成帝撑坐起来,龙庭皇家威严,睨一眼不远处的人。
“庄宁从来体面,与你父成婚多年来,难得为了你,与你父亲初次闹别扭。如此不体面。”
“千里迢迢跑到河西去娶妻,连朕的公主也入不了你的眼?”
“臣不敢。”萧瞿生俯首,“母亲爱子心切。臣无法报答母亲生育之恩,母亲有所指示,臣只得是从。”
成帝冷哼,当时郑氏子在长安城大放厥词,被安南王侵压,满城闹得沸沸扬扬。
庄宁县主与晋国公夫妇提出以女为婚换子。
这方闹剧,长安——河西郑氏——五姓望族——以至天下闹得沸沸扬扬。
“难道父亲便不爱自己的孩子?”皇帝冷不丁一问,帝王威仪压迫之下。
萧瞿生丝毫不惧,沉头未答。
“还好,你的性子随了庄宁。我下旨,自宫中赏你一份聘礼。”成帝严厉闪过欣赏。
萧瞿生却跪地,“臣有不情之请,还望陛下成全。”
萧瞿生这才从袖中拿出一叠书信,徐公公接过呈上皇帝。“臣此去民间走访,查张氏父子,与南漕、陇西、淮安节度使联系密切,其中更有其贪赃罔顾人命罪证。”
“其中一封书信,更发现五皇子私印。”
皇帝染疾,不如壮年时候勤政。而这些历经多朝的重臣,仗着资历权势鱼肉百姓,更有甚至,私下妄议储君。
君君臣臣,朝堂内外,百姓民间,乱作一团。
“混账!”成帝怒斥,气急攻心呕出鲜血。
萧瞿生跪在原地,“陛下勤政爱民,是君亦是父。三皇子自幼秉性纯良,恪守宫规律法,臣身为镇北将军兼御使一职,未见三皇子私结朝臣实证,还请陛下解除禁令。”

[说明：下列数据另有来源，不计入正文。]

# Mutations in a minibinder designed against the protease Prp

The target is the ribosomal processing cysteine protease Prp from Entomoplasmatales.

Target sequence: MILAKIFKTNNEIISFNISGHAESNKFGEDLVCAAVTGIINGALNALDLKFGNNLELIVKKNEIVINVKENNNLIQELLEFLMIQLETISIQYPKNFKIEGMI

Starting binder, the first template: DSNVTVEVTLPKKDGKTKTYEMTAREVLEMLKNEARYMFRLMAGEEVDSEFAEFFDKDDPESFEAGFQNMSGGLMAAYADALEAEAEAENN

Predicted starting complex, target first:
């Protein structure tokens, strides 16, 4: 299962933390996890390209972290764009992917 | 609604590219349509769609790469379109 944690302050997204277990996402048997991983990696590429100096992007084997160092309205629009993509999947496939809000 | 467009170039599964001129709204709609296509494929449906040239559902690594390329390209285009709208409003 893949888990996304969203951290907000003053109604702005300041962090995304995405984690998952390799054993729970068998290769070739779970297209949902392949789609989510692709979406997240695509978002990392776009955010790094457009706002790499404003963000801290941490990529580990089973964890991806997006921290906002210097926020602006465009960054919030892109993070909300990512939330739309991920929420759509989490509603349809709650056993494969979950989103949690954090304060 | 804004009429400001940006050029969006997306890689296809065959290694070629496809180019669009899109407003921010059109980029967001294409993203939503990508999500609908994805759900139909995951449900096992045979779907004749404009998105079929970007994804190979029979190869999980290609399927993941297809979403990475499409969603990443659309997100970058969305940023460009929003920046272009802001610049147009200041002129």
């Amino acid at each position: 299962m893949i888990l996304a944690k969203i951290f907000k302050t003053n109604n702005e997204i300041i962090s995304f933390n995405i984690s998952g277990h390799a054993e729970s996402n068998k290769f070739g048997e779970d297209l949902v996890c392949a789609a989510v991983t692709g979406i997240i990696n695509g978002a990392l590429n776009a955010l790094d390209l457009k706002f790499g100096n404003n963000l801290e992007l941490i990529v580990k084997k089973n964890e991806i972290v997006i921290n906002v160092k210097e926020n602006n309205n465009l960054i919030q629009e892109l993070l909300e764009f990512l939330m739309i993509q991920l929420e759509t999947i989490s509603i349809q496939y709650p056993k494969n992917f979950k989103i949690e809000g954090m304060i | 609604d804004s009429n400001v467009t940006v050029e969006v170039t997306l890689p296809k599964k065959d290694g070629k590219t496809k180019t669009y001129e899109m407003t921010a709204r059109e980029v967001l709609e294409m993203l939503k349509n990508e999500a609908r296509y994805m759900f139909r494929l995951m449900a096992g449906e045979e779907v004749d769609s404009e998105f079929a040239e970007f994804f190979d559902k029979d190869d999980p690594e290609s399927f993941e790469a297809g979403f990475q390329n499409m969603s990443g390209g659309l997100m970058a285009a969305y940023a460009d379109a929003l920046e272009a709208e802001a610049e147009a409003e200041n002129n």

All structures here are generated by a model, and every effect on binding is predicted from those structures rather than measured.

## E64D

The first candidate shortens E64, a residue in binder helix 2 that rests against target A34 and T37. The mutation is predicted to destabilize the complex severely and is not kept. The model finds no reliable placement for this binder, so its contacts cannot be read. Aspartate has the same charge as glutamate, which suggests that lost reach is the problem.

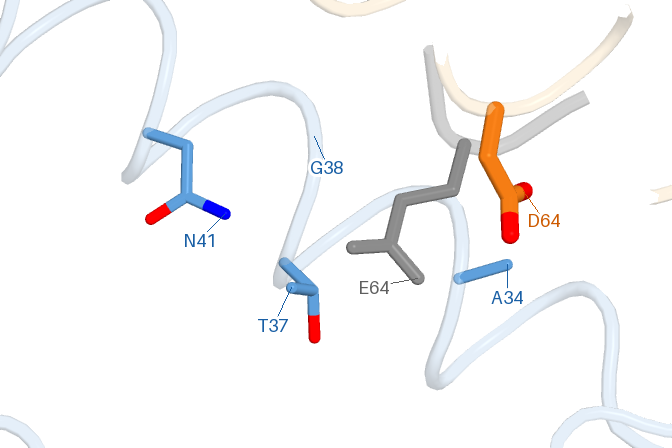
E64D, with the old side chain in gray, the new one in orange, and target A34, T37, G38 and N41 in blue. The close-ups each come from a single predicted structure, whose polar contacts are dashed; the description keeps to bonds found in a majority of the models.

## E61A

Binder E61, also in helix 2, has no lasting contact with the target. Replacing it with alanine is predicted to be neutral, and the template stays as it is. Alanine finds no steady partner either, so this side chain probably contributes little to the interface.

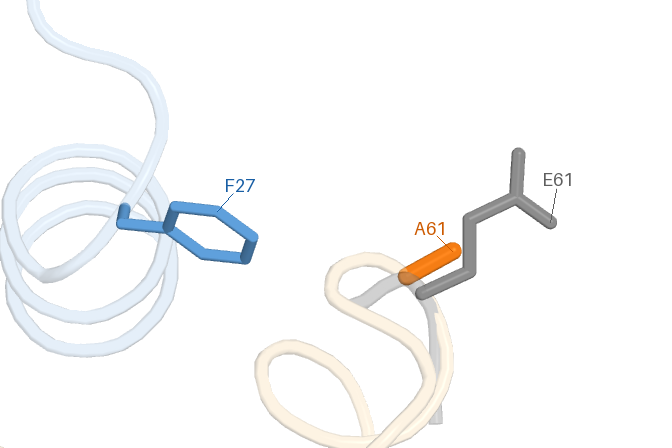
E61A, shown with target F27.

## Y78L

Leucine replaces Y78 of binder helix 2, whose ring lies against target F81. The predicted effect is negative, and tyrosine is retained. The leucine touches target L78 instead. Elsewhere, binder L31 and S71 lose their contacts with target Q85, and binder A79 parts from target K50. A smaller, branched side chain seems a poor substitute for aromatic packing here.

许久,皇帝缓过神,鹰视萧瞿生,铮铮的少年郎,恍然自己原来如此老了。
皇帝低声道:“你啊,比晋国公还要老谋深算。”
走出皇宫,东方已露鱼肚白。
晨鼓悠悠,一声一声唤醒长安城。
萧瞿生翻身跨马,穿过五坊门,最终停在衣裳胡同小院前。
叩门三响,小童开门见来人,稚声笑跃:“萧公子来啦!”
步入一方小宅院,庭中灯火明暖,有人于院中赏月喝茶。
萧瞿生径自过去,坐下阖目休息。
身边人慢条斯理,眼尾含笑自带一番风流,“父皇立谁为太子了?”
萧瞿生不应,他深知这人的性子一直这般疯癫。
片刻,茶香由远及近,伴随着女子幽香。
萧瞿生睁眼,眸光微微凝起。
女子视线易落在他身上,少顷随之一笑,“多谢世子救命之恩。”
萧瞿生坐直了身体,一散之前凝重严肃,“越娘。”
三皇子李承帱在旁笑,声音慵懒长调,“越娘啊,这茶怎么有点酸呢?”
萧瞿生踹他一脚,“禁足多日性子还未成熟。”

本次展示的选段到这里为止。